14. The voltage-controlled tunable filter of claim 1, wherein said at least one tunable capacitor included within said first resonator is a tunable dielectric capacitor; and/or said at least one tunable capacitor included within said second resonator is a tunable dielectric capacitor.

15. The voltage-controlled tunable filter of claim 14, wherein said at said at least one tunable dielectric capacitor included within said first resonator comprises a low loss tunable dielectric material and has metallic electrodes with predetermined shape, size, and distance; and/or said at least one tunable dielectric capacitor included within said second resonator comprises a low loss tunable dielectric material and has metallic electrodes with predetermined shape, size, and distance.

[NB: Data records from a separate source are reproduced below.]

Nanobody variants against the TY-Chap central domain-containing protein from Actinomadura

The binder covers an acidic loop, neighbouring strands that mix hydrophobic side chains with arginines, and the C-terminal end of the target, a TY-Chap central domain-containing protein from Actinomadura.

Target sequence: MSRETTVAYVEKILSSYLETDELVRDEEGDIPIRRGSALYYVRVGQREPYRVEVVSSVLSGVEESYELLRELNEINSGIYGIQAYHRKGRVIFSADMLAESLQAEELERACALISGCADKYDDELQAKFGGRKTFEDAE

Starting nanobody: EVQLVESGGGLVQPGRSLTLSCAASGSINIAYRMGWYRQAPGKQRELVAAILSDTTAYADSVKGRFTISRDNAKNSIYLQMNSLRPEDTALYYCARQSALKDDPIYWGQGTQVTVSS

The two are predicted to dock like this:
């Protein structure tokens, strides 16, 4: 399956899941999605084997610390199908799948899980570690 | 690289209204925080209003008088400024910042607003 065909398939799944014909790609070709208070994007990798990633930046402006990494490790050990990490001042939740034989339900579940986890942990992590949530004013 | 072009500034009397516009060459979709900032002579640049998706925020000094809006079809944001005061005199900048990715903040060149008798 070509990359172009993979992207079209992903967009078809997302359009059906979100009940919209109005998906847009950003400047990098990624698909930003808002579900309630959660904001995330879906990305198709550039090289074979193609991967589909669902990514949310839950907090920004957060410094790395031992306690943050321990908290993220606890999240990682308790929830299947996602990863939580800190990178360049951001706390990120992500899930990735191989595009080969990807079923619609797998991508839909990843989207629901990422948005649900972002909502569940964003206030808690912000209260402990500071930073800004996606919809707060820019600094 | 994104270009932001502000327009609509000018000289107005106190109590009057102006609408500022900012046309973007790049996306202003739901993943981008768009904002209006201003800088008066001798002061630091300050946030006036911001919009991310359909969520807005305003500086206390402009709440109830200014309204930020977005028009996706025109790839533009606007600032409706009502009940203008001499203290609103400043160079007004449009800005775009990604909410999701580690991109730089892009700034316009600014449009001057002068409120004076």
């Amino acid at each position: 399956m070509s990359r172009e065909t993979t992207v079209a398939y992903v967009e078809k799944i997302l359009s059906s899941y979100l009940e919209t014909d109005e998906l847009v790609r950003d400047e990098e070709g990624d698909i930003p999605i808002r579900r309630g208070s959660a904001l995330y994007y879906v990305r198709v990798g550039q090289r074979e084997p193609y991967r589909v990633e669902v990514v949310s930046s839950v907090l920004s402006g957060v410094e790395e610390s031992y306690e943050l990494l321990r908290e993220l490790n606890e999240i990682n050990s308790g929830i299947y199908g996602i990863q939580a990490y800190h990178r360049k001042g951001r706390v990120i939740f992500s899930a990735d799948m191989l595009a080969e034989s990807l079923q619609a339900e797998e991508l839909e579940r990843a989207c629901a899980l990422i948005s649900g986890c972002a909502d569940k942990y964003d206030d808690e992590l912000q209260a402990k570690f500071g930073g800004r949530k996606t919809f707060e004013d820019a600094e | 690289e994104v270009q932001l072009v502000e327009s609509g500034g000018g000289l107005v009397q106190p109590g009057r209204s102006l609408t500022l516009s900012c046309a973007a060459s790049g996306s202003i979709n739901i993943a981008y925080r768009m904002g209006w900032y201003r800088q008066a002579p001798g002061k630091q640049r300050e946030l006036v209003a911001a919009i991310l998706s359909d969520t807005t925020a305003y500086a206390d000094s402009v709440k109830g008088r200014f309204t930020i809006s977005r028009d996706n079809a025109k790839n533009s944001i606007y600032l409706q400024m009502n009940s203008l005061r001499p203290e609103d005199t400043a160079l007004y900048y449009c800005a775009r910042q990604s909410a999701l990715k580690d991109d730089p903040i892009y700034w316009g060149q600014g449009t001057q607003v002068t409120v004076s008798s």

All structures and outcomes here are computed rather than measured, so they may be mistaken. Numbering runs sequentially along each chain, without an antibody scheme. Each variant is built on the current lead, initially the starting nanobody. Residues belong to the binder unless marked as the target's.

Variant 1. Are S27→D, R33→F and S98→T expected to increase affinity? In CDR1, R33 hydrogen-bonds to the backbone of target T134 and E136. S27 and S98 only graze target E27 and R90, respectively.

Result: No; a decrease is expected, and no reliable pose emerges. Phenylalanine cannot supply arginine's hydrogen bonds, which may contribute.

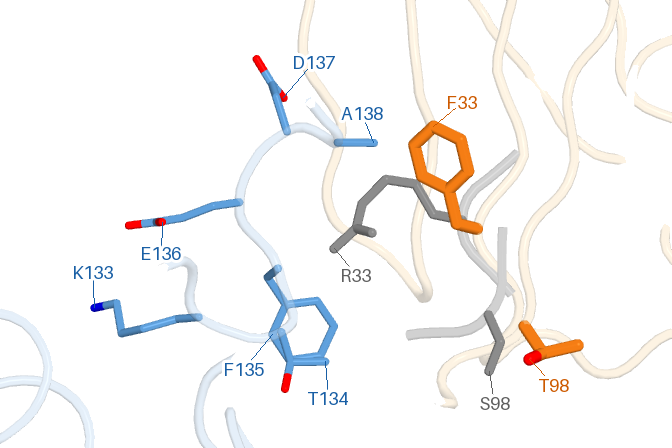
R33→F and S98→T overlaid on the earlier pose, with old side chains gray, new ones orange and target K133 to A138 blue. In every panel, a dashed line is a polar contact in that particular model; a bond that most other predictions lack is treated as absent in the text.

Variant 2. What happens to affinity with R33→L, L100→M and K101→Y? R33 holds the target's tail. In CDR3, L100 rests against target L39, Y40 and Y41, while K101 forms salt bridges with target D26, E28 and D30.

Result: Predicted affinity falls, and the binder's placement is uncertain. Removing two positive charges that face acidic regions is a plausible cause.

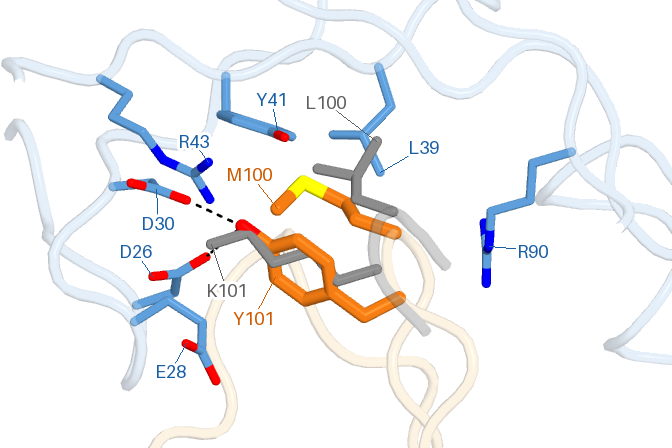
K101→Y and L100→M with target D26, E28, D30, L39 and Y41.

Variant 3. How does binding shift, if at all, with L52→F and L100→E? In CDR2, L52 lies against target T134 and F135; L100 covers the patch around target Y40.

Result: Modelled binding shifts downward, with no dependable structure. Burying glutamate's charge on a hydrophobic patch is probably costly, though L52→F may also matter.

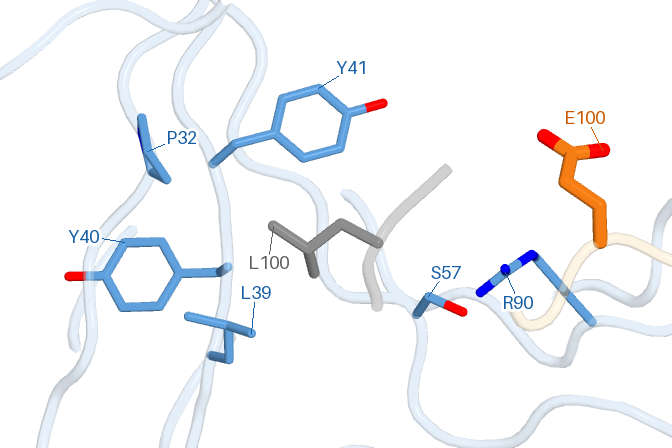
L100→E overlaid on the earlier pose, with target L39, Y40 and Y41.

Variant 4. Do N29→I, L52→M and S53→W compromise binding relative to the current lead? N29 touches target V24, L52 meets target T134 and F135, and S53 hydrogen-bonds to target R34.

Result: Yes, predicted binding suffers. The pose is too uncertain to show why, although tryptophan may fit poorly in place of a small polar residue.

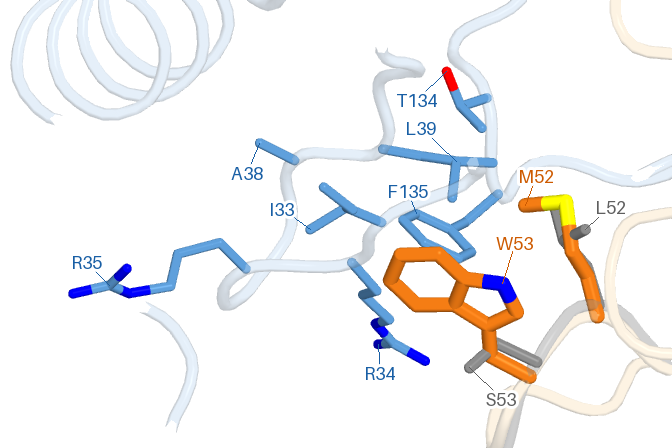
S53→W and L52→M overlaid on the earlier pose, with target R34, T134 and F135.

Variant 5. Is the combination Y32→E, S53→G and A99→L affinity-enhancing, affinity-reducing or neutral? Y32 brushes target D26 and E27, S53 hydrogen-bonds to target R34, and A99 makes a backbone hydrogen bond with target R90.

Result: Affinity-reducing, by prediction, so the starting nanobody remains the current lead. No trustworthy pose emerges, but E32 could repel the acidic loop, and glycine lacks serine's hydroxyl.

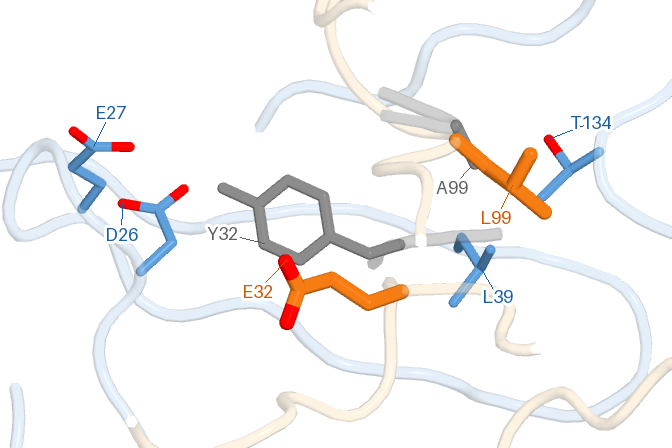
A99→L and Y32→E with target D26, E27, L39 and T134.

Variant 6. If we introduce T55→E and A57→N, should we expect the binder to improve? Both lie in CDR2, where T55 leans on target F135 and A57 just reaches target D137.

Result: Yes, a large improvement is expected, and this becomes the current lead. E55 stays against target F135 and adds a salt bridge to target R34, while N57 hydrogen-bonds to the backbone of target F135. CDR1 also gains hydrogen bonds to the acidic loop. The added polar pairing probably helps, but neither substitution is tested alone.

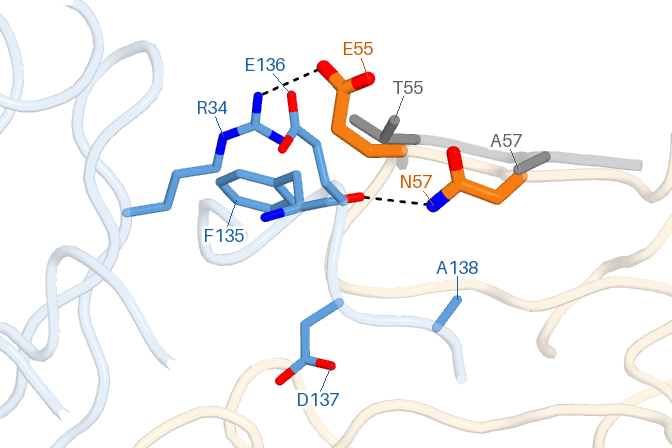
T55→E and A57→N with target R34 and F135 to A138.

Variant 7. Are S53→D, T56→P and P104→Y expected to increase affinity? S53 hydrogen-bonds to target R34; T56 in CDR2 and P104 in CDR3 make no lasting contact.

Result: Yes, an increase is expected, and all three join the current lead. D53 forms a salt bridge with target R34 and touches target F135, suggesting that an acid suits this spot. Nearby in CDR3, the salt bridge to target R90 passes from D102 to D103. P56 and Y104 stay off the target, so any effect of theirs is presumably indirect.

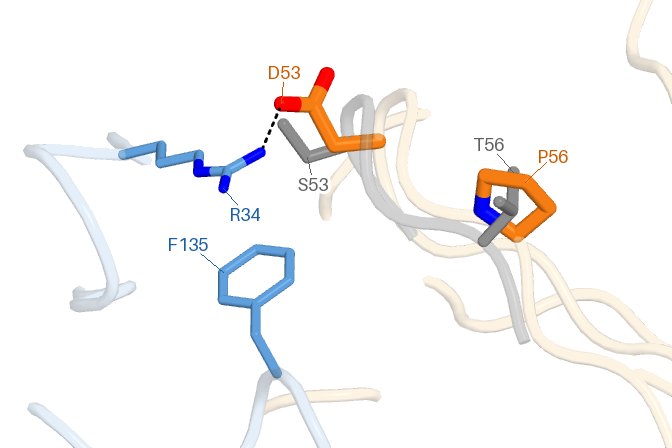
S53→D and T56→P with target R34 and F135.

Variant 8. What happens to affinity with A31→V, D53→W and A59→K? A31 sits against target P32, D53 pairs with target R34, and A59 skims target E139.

16. The voltage-controlled tunable filter of claim 1, wherein said at said at least one tunable capacitor included within said first or said second resonator is at least one MEMS tunable capacitors.

17. The voltage-controlled tunable filter of claim 16, wherein said at least one MEM tunable capacitor utilizes a parallel plate topology.

18. The voltage-controlled tunable filter of claim 16, wherein said MEMS tunable capacitor utilizes an interdigital topology.

19. The voltage-controlled tunable filter of claim 1, further comprising at least one additional resonator, said at least one additional resonator coupled to said first or said second resonator.

20. The voltage-controlled tunable filter of claim 1, wherein said at said at least one tunable capacitor included within said first or said second resonator is at least one semiconductor tunable capacitor.

21. The voltage-controlled tunable filter of claim 1, wherein the center frequency of said tunable filter is tuned by changing the capacitance of said tunable capacitor by changing the bias voltage.

22. The voltage-controlled tunable filter of claim 1, wherein the center frequency of said filter is step-changed by switching said at least one PIN diode to vary the resonator length.

23. A method of tuning a filter by applying a voltage, comprising: varying the capacitance of a tunable capacitor by applying a voltage, said tunable capacitor included in a first resonator, said first resonator further including at least one PIN diode; and varying the capacitance of a tunable capacitor by applying a voltage, said tunable capacitor included in a second resonator, said second resonator further including at least one PIN diode and is coupled to said first resonator.

24. The method of claim 1, further comprising step-changing the center frequency of said filter by switching said PIN diodes to vary the resonator length of said first and/or said second resonators.

25. The method of claim 24, further comprising coupling a low-pass section between a coupling line coupling said first and said second resonator and an input port.

26. The method of claim 25, wherein said first resonator is coupled to said second resonator through proximity coupling.